Picture the scene, it’s early morning, say somewhere around 7am. I’ve had a rough night, my eyes look like what I would fondly refer to as pissholes in the snow and I can barely remember my own name let alone take in anything more complicated than ‘put on coffee machine’.
So that’s just what I do, I get myself a coffee and as that sweet burst of liquid gold fills me up I flick open the lid of the laptop to check out communications from the outside world.
The first thing I do is head to my email and in amongst all the adverts for Viagra or single Nigerian princes desperate to transfer me massive amounts of money in retun for a safe haven in my bank account I see todays Groupon deal.
Fanny Wang headphones.
My poor coffee barely had time to settle before it is being coughed out on to my hands again. Fanny Wang, seriously?
I know in the states the fanny is simply a harmless word for your back end but I’m from the UK people, the UK!
So for a mere $79.99 I could take Wangs Fanny and wrap it around my head where it would guarantee me warmth, safety and the best beats I’ve ever had.
Of course if I’m not that way inclined I could always use the Wang instead. Who doesn’t want a nice Wang in their ears? Apparently the sound quality of a good Wang is excellent.
It almost seemed to good to be true.
I pondered on this all morning, why on earth would you use the name Fanny Wang? How could you not see that every English speaking person under the sun would snicker at your unfortunate choice? Did you not have access to Urban Dictionary? Was this a deliberate marketing ploy based on the immaturity of your average consumer (I’m putting myself in that bracket by the way). What would be next in the litany of poorly thought out product names that involve body parts. By the way, if you really want to know just how good a Wang sounds and don’t have Groupon there is always good old Amazon.
Surely, I thought, as I wondered the aisles of our local Bulk Barn, surely nobody else would make such a mistake.

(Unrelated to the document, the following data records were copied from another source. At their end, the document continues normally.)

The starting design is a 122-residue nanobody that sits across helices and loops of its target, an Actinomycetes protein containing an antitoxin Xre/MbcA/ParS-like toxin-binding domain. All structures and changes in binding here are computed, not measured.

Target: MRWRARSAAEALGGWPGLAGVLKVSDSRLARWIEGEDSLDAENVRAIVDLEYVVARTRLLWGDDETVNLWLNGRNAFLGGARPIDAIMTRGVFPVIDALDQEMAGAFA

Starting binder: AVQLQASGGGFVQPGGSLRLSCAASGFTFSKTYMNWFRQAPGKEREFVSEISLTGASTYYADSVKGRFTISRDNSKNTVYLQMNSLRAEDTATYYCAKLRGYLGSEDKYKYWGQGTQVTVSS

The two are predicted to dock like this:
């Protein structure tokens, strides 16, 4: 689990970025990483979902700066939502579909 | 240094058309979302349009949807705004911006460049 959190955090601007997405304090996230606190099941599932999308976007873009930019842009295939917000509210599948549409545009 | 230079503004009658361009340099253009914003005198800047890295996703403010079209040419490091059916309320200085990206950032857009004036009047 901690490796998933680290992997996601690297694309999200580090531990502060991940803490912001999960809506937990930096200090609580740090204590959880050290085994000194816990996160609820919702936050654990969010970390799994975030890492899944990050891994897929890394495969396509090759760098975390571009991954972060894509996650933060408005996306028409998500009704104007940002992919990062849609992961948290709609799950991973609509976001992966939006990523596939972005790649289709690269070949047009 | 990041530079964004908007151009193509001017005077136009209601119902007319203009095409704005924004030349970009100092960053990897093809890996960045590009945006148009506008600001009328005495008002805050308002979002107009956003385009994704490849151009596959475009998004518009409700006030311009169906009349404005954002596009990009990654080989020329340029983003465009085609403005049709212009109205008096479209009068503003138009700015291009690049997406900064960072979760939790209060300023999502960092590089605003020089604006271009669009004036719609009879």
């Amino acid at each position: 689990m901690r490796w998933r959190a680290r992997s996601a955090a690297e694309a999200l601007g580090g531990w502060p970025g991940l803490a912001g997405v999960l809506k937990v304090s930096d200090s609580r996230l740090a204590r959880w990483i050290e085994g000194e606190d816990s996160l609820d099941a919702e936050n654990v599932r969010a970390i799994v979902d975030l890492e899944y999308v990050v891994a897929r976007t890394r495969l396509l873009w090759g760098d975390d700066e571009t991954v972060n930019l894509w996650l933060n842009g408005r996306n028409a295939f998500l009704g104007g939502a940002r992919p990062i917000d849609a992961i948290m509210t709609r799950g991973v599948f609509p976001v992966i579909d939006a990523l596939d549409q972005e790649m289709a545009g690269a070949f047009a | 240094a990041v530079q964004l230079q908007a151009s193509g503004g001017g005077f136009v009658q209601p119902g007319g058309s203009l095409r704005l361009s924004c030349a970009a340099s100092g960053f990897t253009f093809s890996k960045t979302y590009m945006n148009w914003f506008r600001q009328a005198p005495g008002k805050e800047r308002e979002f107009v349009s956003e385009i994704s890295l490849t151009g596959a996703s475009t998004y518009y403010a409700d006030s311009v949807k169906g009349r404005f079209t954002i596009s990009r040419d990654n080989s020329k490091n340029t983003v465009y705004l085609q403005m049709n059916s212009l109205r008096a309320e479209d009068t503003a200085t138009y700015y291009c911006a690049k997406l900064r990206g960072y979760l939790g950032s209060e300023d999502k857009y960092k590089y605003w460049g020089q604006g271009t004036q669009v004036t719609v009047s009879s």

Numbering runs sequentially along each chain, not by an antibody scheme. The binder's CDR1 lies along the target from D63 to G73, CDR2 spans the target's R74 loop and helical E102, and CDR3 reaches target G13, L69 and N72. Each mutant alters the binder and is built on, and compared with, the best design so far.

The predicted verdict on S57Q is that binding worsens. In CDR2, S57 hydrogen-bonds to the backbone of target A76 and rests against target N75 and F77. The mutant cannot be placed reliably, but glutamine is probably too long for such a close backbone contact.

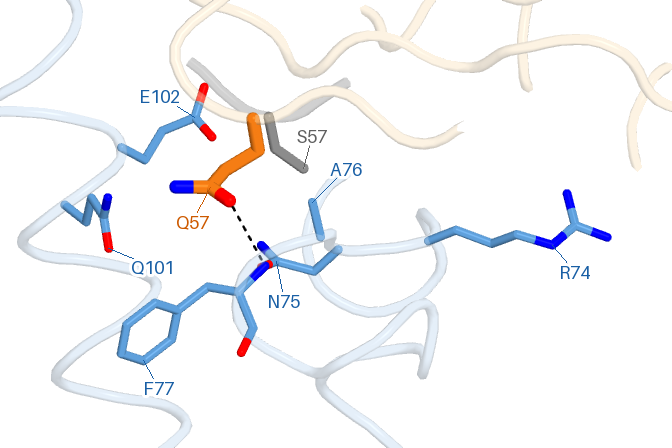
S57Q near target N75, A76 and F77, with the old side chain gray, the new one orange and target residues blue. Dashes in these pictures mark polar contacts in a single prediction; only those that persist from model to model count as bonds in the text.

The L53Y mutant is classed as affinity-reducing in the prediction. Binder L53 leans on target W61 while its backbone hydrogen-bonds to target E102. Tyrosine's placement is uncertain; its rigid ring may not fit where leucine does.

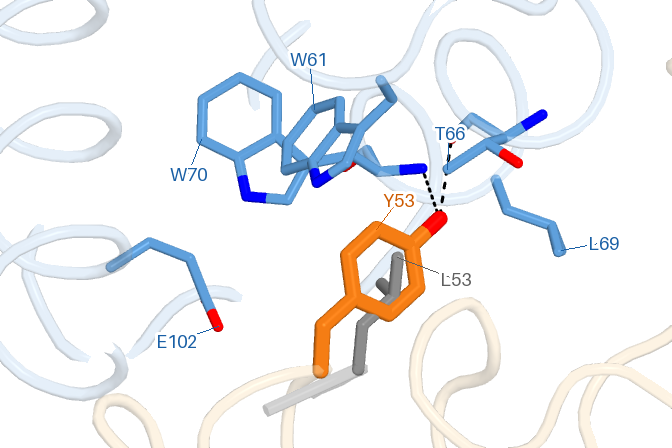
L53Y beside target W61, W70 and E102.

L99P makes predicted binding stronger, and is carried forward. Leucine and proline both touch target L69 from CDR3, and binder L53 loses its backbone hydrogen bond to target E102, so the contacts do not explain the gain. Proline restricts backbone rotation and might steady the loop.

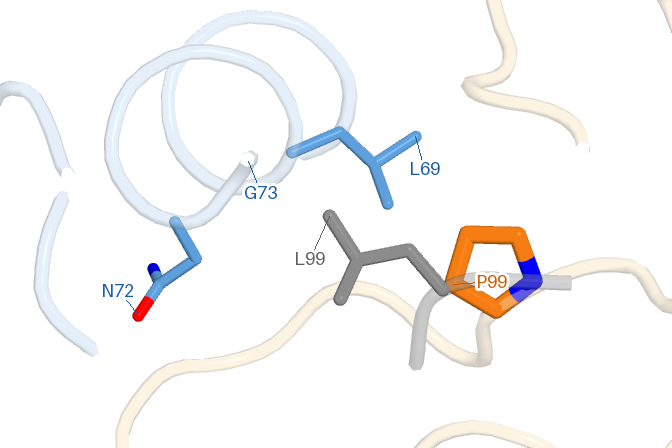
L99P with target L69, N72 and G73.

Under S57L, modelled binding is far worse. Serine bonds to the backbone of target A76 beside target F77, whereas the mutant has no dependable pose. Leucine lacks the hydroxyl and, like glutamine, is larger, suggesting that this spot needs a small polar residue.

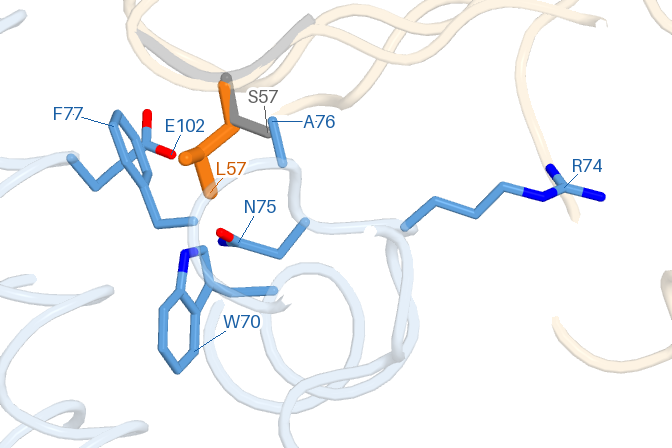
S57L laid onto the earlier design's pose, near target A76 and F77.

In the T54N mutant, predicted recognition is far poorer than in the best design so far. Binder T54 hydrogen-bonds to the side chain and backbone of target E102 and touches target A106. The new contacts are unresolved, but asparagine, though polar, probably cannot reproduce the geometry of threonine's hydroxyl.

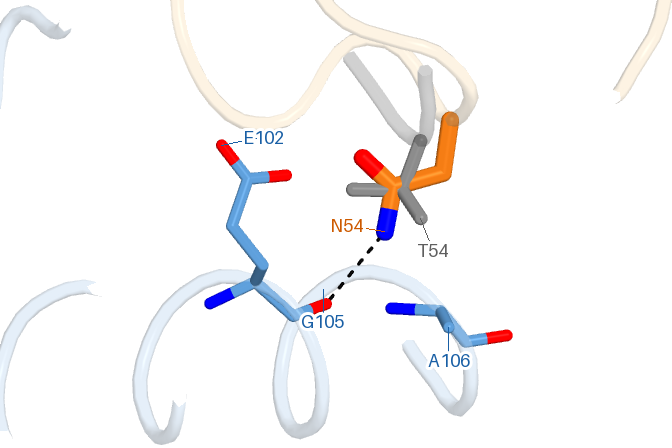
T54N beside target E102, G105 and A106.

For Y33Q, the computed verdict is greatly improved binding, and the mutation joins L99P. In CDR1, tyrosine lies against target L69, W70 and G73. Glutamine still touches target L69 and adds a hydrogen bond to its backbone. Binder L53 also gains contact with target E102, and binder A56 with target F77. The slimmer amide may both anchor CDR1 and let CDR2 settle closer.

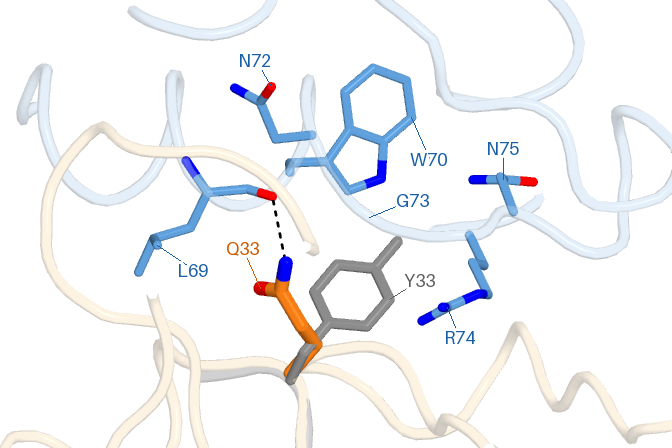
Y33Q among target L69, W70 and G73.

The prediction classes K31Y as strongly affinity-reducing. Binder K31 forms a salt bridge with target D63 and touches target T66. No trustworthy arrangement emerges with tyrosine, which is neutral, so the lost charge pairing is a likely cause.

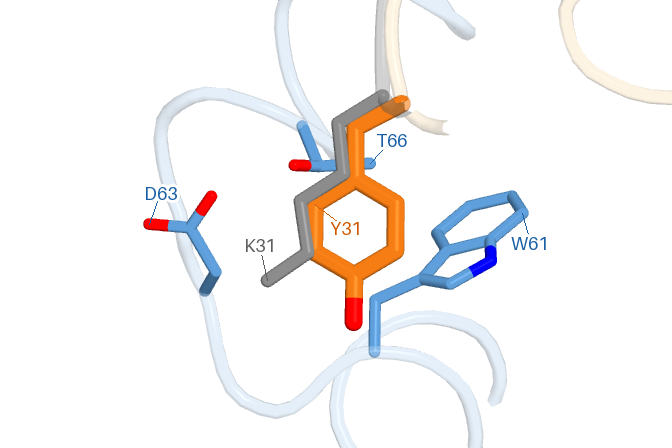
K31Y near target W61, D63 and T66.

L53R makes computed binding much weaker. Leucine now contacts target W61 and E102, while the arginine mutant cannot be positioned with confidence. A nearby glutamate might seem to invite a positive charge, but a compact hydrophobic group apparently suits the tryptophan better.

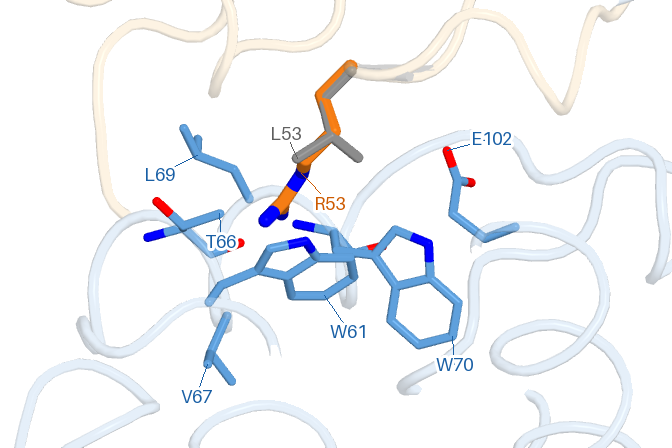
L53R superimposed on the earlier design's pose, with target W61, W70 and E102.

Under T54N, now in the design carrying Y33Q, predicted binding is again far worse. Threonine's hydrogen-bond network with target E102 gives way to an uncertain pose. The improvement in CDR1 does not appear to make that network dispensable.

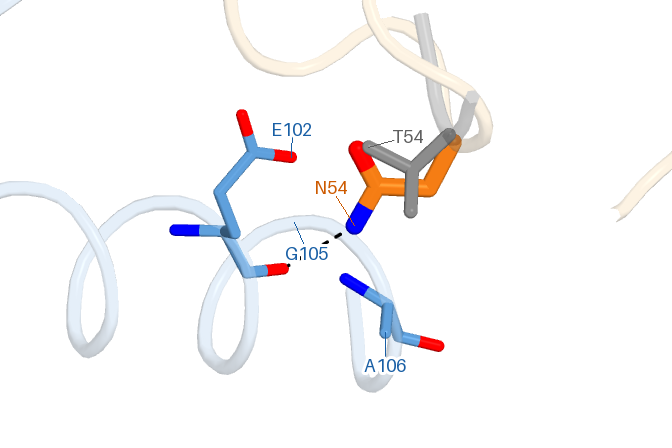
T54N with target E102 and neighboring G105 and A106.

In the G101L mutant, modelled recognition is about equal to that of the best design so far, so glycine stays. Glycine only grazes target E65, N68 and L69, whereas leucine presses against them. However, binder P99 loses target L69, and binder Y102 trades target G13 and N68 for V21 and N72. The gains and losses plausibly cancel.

But what should my innocent young eyes spy as I rounded the very next corner. Yep. Cock soup.
A soup I can only assume is meaty but with a strong salty after taste.
So I thought to myself nothing else, surely nothing else. I best check the internet to be sure. As ever the internet did not let me down.
The internet never lets me down.
Hows your hair? Is it maybe lacking lustre? Flat and limp, no shine. Then you need the healing power of fruit. Specifically the Kumquat fruit. These little things are packed full of natural ingredients to make your hair glow as though you have been plugged in to the mains. It didn’t take somebody long to realise this either, and being the business genius that they were they took those kumquats, they harnessed them in to a shampoo for your convenience and they gave us, the world, K.U.M shampoo.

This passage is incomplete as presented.